What gets me thinking is that somehow I feel like I'm being a better friend to the group I have now than my buds back in Singapore. It's mildly unsettling, although come to think of it, I may just be maturing. And maybe I've learned to treasure friendships more nowadays. There is something of a bond, a familial kind of link I feel for my friends here and the course I'm in. It's one of the few good things that I feel I've been blessed with in the move here to the Philippines.

Anyway, enough with the ranty rant.

WIIIIIIIIIIRRRRREEEEEEDDDDDDDD

I'm at school. I've been up since yesterday. I am wired on coffee and red bull.

1 3D animation competition. 30 seconds of footage. 1 week to do it. 4-5 overnights in school.

Totally freaking sweet.

I am still wired on red bull.

Everybody Goes Sometime

It's 6 am. If I was a sane person I would be mumbling curses at the alarm clock as it wakes me from the stupor of sleep. If I was a sane person I would not be up writing this post. Quite clearly, I am not sane. Instead of the much needed siesta which I should have been taking, I was toiling through the night trying to complete tagalog homework. I am pumping myself full of caffiene later on. Also, I am most dissapointed that I could not find the translation for "vagina" in the english-tagalog dictionaries that I used. *shrugs*

This post will now veer so off tangent that your head will spin. Ready?

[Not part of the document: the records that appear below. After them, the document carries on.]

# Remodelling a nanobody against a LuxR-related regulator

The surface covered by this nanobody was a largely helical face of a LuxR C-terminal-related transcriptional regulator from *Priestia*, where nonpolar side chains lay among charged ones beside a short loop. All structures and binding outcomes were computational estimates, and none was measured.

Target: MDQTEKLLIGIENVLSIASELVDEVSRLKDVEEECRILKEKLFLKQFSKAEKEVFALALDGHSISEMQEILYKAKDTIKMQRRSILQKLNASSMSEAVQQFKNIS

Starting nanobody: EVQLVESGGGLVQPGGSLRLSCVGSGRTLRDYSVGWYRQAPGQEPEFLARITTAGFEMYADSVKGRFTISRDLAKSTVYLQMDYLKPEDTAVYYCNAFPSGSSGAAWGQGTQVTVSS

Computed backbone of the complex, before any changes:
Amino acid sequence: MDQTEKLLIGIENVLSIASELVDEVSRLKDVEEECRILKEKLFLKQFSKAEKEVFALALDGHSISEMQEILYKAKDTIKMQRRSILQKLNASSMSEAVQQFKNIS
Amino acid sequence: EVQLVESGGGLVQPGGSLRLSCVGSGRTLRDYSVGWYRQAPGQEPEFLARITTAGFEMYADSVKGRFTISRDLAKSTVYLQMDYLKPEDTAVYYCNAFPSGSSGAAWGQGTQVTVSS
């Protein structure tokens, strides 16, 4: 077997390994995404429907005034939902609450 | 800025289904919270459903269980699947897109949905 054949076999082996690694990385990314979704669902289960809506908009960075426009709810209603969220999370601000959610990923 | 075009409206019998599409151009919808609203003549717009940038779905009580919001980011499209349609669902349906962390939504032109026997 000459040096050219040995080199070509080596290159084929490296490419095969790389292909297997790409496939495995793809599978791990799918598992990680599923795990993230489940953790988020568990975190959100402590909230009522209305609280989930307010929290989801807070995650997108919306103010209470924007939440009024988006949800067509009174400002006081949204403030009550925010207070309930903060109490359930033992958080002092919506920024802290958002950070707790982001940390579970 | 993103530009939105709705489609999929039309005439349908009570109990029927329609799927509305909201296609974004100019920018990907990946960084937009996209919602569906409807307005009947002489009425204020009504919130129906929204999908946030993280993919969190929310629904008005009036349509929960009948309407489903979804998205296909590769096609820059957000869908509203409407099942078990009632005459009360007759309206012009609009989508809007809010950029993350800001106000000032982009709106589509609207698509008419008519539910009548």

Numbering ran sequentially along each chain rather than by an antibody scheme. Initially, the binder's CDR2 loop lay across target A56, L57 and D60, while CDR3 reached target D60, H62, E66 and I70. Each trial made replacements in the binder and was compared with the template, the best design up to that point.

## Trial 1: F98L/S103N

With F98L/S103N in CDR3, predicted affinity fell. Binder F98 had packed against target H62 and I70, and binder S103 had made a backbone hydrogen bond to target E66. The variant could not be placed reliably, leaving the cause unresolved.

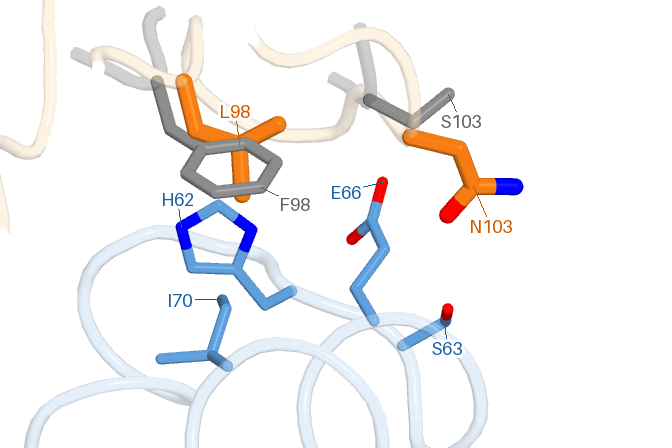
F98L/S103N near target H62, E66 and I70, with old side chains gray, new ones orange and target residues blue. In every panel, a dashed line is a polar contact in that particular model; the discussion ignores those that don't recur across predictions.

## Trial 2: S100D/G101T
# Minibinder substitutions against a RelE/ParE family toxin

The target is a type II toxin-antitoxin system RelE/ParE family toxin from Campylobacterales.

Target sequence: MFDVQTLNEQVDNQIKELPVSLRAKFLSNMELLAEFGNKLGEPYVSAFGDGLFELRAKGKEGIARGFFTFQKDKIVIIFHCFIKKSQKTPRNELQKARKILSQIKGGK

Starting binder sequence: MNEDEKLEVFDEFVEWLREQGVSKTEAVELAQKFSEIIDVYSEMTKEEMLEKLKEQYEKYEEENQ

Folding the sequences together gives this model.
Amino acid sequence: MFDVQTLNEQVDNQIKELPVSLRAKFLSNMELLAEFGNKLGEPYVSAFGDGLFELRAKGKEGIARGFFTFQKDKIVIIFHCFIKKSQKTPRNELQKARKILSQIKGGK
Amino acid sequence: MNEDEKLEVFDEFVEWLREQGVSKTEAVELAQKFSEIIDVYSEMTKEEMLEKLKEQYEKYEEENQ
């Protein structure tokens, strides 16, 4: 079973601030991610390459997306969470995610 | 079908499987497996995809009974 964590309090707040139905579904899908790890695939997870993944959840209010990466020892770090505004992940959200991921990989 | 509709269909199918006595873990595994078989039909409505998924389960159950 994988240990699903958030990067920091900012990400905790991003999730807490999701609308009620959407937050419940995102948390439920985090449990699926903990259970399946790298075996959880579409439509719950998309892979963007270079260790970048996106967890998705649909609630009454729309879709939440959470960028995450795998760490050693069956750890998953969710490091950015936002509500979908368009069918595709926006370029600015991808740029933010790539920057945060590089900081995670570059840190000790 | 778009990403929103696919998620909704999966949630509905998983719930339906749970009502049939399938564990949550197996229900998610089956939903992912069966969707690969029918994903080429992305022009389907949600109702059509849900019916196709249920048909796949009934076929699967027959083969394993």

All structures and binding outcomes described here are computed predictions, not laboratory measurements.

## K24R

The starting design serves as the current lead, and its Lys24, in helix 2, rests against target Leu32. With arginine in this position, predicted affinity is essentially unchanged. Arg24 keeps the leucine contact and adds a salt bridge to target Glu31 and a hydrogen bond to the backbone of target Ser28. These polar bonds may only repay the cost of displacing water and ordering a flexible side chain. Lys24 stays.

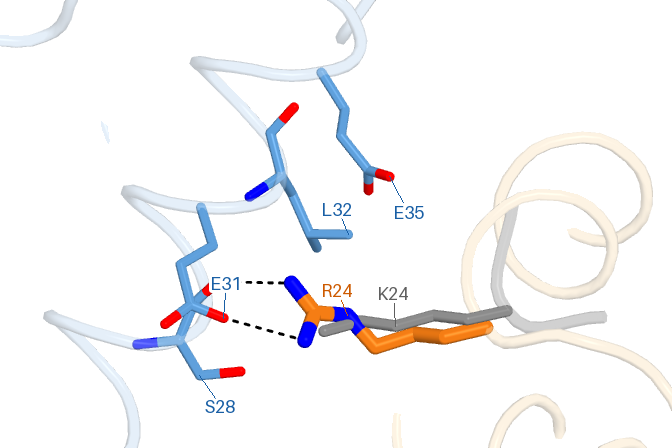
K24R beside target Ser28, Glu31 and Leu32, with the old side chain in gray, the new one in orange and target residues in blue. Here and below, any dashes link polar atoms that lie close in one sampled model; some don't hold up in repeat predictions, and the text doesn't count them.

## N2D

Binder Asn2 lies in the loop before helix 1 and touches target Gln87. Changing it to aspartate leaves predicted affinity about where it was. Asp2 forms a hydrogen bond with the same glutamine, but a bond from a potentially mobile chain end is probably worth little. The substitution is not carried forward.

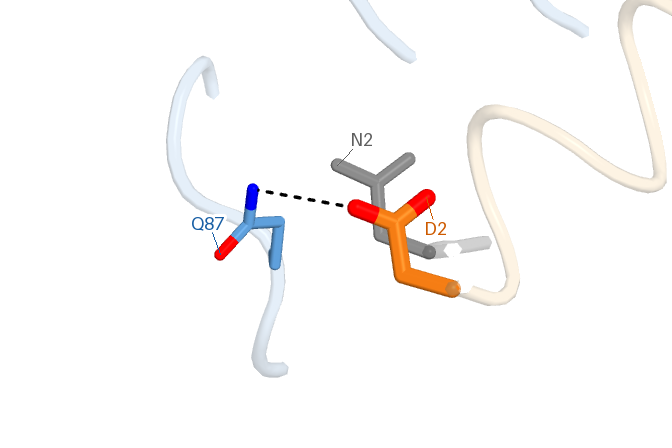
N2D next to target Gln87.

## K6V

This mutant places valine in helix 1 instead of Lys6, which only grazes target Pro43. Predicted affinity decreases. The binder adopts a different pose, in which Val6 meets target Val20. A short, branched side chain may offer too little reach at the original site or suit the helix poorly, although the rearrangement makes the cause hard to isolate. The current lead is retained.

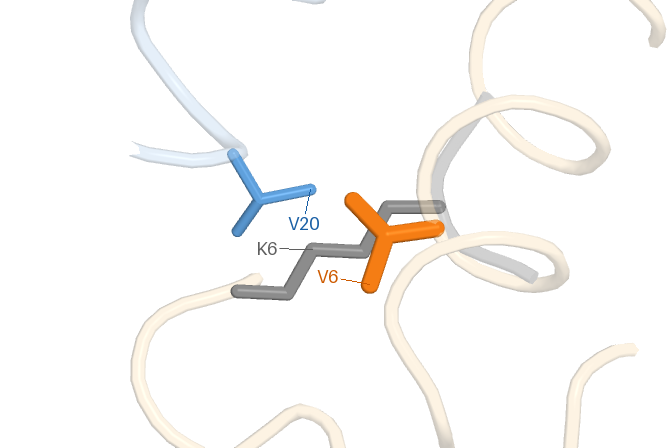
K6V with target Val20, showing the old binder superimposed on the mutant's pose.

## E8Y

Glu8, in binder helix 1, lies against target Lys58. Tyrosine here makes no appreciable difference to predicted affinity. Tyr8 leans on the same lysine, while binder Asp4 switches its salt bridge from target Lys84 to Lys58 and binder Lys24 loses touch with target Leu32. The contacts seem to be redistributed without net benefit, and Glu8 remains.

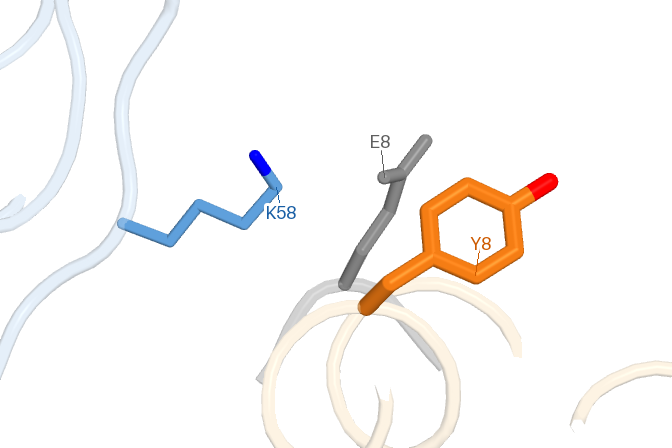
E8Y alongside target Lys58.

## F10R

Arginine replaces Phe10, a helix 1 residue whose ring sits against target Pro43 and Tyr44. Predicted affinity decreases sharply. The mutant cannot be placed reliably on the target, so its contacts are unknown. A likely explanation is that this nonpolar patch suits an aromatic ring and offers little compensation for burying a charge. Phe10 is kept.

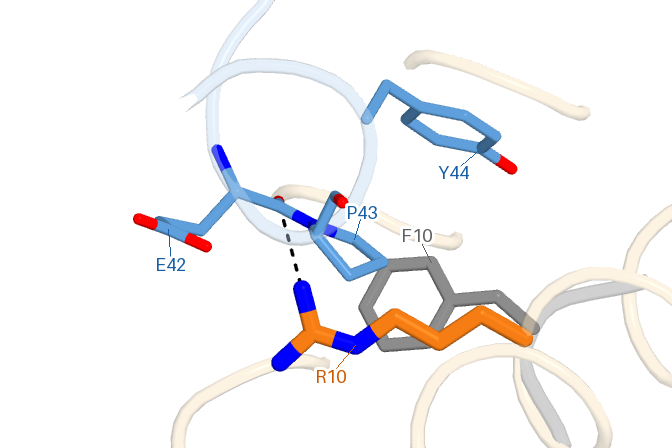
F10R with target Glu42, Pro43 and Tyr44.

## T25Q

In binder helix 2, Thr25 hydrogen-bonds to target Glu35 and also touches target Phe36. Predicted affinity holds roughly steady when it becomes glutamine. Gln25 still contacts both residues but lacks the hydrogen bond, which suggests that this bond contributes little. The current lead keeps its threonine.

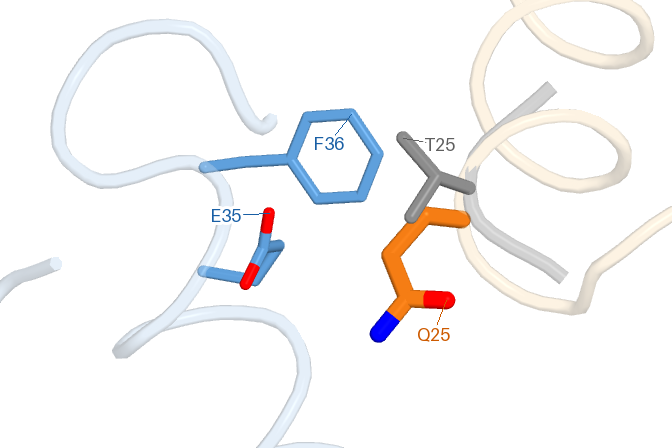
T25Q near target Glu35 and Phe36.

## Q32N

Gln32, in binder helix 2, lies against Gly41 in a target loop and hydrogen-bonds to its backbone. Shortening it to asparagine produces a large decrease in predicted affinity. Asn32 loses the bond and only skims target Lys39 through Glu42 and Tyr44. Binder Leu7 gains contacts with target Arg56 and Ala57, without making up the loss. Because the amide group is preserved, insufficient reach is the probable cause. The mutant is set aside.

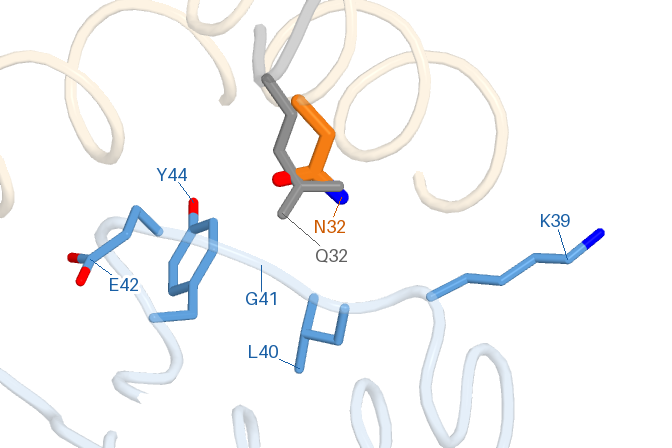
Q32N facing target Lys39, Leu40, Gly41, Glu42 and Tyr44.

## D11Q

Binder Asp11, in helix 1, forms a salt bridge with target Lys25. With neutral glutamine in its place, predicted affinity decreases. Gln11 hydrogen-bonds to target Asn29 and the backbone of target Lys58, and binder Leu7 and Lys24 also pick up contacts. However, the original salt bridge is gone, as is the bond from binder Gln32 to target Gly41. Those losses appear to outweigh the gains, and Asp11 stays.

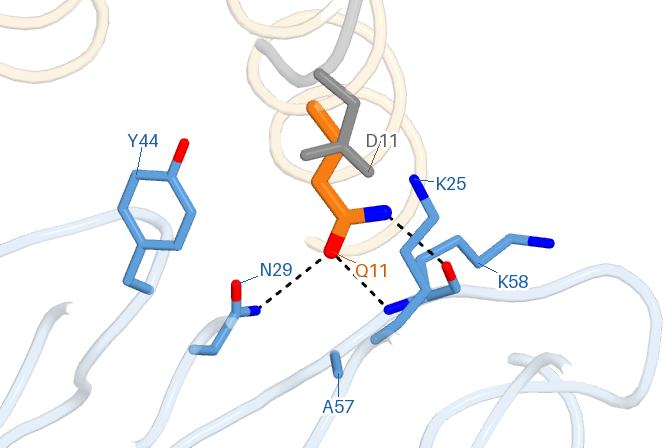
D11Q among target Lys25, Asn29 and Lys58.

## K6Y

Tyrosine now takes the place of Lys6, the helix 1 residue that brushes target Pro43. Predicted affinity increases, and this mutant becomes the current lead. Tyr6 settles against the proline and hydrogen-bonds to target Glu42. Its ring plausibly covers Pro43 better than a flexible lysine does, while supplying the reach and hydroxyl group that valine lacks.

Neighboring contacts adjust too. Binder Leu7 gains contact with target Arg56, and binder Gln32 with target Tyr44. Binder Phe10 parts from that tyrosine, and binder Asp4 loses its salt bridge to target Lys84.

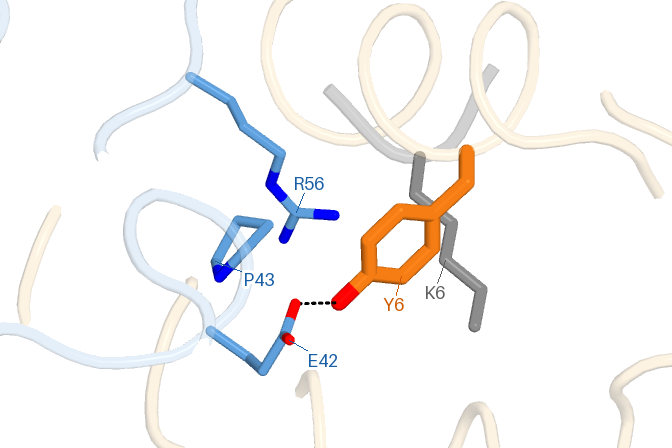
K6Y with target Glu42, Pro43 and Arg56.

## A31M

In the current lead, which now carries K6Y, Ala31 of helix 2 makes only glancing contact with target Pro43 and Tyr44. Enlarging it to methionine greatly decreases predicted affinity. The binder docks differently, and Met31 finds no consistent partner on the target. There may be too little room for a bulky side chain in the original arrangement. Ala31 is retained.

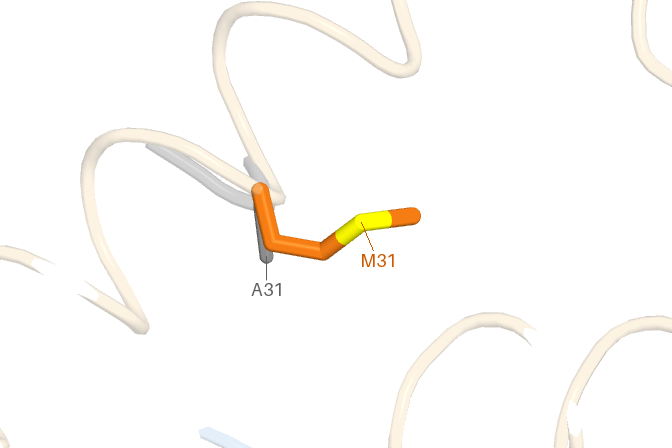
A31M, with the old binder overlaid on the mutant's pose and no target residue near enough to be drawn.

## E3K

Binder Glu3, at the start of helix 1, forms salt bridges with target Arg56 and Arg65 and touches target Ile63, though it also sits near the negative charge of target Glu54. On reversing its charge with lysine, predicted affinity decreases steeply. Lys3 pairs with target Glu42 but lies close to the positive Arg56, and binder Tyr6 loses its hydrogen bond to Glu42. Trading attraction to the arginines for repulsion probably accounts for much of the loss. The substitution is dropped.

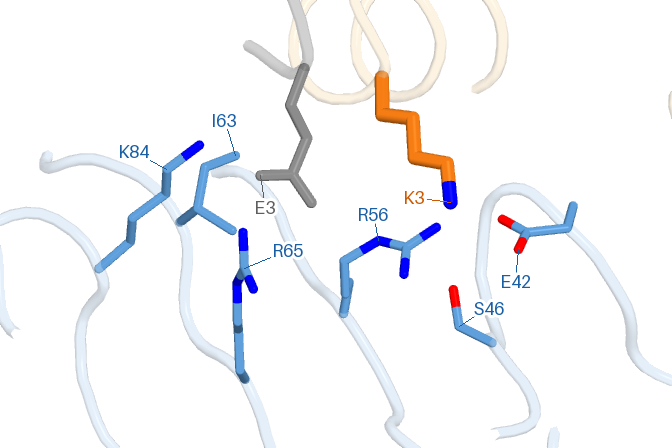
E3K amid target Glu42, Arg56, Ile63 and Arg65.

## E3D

Gong Xi Fa Cai Kung Hei Fat Choi. According to the lunar calendar, it is now the year of the dog. Hurrah. No ang baos or bak kwa for me. Not so hurrah. The lunar new year somewhat highlights a significant difference between Here and There. Multi-culturism actually works doesn't it? The Chinese in Singapore celebrate the Chinese New Year with friends of other races. Over here, the Chinese of the previous generations have developed a "us vs. them" attitude which keep celebrations rather exclusive.

Except when CNY is being financially exploited. Of course.

Hang on to your hats I'm gonna drift this post into the post title <initial-d-esque tire squeal>

I was riding shotgun in a car with a couple of classmates. They get to talking about the condition of her father, recent heart attack survivor. I keep my mouth shut. I don't like the subject of death. That and I never really seem close to my dad anyway.

Yeah.

Later that same evening and I'm with my family having dinner at my aunt's place. Jokes are shared, food enjoyed. You know, family stuff. The context is something depressing. We're there because my grandfather has cancer.

Yeah.

I'll continue this post later, I need to prepare for school now.